#### Dataset records
****************

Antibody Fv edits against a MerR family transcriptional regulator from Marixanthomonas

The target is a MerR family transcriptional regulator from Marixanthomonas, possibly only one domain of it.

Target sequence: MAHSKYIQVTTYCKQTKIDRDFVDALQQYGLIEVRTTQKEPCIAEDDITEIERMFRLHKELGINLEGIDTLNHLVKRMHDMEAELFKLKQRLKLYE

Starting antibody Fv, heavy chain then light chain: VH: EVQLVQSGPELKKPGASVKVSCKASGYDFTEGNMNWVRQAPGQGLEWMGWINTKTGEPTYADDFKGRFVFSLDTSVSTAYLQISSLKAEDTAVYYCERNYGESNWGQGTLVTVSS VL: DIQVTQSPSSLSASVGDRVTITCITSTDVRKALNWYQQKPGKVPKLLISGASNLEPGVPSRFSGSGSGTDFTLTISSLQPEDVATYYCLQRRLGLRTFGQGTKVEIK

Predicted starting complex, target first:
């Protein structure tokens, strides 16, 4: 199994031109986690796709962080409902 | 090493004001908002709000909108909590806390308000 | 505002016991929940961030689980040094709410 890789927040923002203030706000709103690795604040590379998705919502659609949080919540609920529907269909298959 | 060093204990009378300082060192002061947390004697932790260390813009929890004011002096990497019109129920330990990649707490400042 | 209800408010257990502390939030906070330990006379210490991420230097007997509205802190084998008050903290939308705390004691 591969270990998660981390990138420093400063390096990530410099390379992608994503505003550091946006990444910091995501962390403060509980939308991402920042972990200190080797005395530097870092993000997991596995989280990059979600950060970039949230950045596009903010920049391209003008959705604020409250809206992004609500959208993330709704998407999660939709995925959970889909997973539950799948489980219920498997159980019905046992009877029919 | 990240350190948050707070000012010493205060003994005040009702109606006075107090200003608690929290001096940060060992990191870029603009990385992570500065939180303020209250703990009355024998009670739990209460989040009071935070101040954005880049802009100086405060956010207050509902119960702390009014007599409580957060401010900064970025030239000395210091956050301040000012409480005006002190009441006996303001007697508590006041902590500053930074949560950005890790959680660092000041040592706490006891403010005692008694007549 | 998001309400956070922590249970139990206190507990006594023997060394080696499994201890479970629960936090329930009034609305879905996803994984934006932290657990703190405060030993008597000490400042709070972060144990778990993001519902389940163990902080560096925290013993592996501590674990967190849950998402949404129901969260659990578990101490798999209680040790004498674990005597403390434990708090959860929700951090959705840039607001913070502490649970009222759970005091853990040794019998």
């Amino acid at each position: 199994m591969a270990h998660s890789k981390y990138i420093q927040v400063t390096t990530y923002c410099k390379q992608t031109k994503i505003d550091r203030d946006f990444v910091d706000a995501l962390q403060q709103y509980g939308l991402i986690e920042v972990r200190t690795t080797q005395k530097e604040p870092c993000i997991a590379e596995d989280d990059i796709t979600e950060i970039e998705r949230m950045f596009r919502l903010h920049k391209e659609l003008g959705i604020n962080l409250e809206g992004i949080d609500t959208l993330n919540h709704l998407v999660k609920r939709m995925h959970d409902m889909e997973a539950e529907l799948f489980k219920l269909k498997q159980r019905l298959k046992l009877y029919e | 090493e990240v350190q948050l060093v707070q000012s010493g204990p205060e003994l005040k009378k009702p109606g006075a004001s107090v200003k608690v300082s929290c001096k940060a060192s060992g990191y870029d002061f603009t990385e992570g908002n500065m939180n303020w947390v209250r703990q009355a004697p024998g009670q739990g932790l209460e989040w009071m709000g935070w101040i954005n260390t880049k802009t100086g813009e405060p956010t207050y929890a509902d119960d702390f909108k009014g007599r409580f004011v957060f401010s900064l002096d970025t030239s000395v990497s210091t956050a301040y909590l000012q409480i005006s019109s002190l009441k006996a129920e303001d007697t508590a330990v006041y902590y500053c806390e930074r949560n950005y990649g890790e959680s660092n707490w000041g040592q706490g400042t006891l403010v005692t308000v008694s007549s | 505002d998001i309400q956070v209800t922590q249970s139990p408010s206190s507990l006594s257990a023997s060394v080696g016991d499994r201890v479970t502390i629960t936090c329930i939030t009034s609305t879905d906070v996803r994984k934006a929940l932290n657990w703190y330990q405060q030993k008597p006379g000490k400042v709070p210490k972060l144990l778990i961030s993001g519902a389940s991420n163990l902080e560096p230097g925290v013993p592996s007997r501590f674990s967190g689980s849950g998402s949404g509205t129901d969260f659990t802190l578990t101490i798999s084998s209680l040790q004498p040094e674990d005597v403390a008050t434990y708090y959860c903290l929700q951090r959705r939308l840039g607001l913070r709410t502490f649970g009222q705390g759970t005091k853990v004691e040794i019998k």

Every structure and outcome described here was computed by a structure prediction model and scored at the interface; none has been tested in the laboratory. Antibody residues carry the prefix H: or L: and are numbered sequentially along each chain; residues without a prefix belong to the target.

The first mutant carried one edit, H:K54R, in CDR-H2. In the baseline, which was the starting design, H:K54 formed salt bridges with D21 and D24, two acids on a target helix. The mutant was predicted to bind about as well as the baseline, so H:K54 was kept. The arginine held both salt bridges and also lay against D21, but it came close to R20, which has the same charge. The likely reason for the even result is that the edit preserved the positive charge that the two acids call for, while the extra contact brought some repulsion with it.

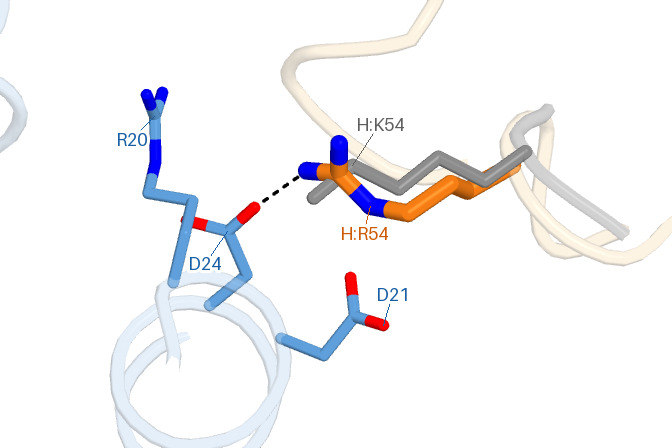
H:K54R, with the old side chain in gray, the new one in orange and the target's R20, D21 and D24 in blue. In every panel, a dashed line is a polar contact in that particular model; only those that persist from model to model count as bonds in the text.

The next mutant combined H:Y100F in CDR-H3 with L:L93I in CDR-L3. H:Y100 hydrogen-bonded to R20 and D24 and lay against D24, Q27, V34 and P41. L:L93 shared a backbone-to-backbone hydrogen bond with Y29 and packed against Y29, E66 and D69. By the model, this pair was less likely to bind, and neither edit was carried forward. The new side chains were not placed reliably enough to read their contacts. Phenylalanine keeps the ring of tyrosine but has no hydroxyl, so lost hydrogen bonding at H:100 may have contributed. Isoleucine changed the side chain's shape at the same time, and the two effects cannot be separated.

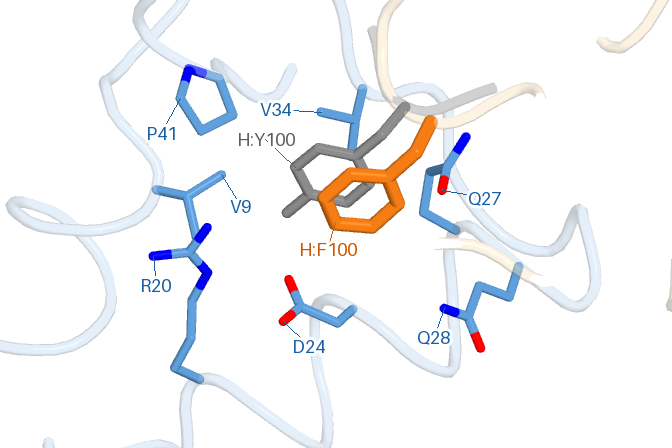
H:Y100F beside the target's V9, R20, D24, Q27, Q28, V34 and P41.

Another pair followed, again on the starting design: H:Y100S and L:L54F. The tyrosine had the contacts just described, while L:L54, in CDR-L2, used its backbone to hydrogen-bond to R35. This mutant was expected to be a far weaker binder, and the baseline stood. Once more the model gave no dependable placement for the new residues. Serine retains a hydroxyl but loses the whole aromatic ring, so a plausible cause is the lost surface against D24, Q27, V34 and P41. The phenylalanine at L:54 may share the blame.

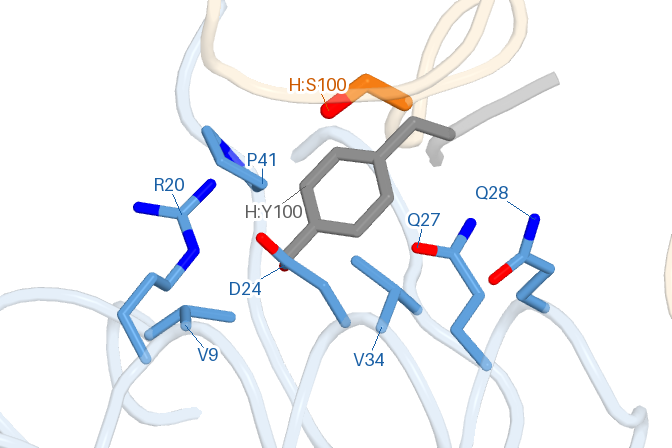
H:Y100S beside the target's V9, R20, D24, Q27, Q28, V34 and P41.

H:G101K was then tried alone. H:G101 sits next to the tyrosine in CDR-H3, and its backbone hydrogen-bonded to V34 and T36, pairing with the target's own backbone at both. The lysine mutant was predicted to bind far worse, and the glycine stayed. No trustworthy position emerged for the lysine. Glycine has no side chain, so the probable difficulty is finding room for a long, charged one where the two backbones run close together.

****************

#### About this task
Wherever the word "model" occurs in the data above, copy the line it sits in.

#### Output of the exercise
Every structure and outcome described here was computed by a structure prediction model and scored at the interface; none has been tested in the laboratory. Antibody residues carry the prefix H: or L: and are numbered sequentially along each chain; residues without a prefix belong to the target.
H:K54R, with the old side chain in gray, the new one in orange and the target's R20, D21 and D24 in blue. In every panel, a dashed line is a polar contact in that particular model; only those that persist from model to model count as bonds in the text.
The next mutant combined H:Y100F in CDR-H3 with L:L93I in CDR-L3. H:Y100 hydrogen-bonded to R20 and D24 and lay against D24, Q27, V34 and P41. L:L93 shared a backbone-to-backbone hydrogen bond with Y29 and packed against Y29, E66 and D69. By the model, this pair was less likely to bind, and neither edit was carried forward. The new side chains were not placed reliably enough to read their contacts. Phenylalanine keeps the ring of tyrosine but has no hydroxyl, so lost hydrogen bonding at H:100 may have contributed. Isoleucine changed the side chain's shape at the same time, and the two effects cannot be separated.
Another pair followed, again on the starting design: H:Y100S and L:L54F. The tyrosine had the contacts just described, while L:L54, in CDR-L2, used its backbone to hydrogen-bond to R35. This mutant was expected to be a far weaker binder, and the baseline stood. Once more the model gave no dependable placement for the new residues. Serine retains a hydroxyl but loses the whole aromatic ring, so a plausible cause is the lost surface against D24, Q27, V34 and P41. The phenylalanine at L:54 may share the blame.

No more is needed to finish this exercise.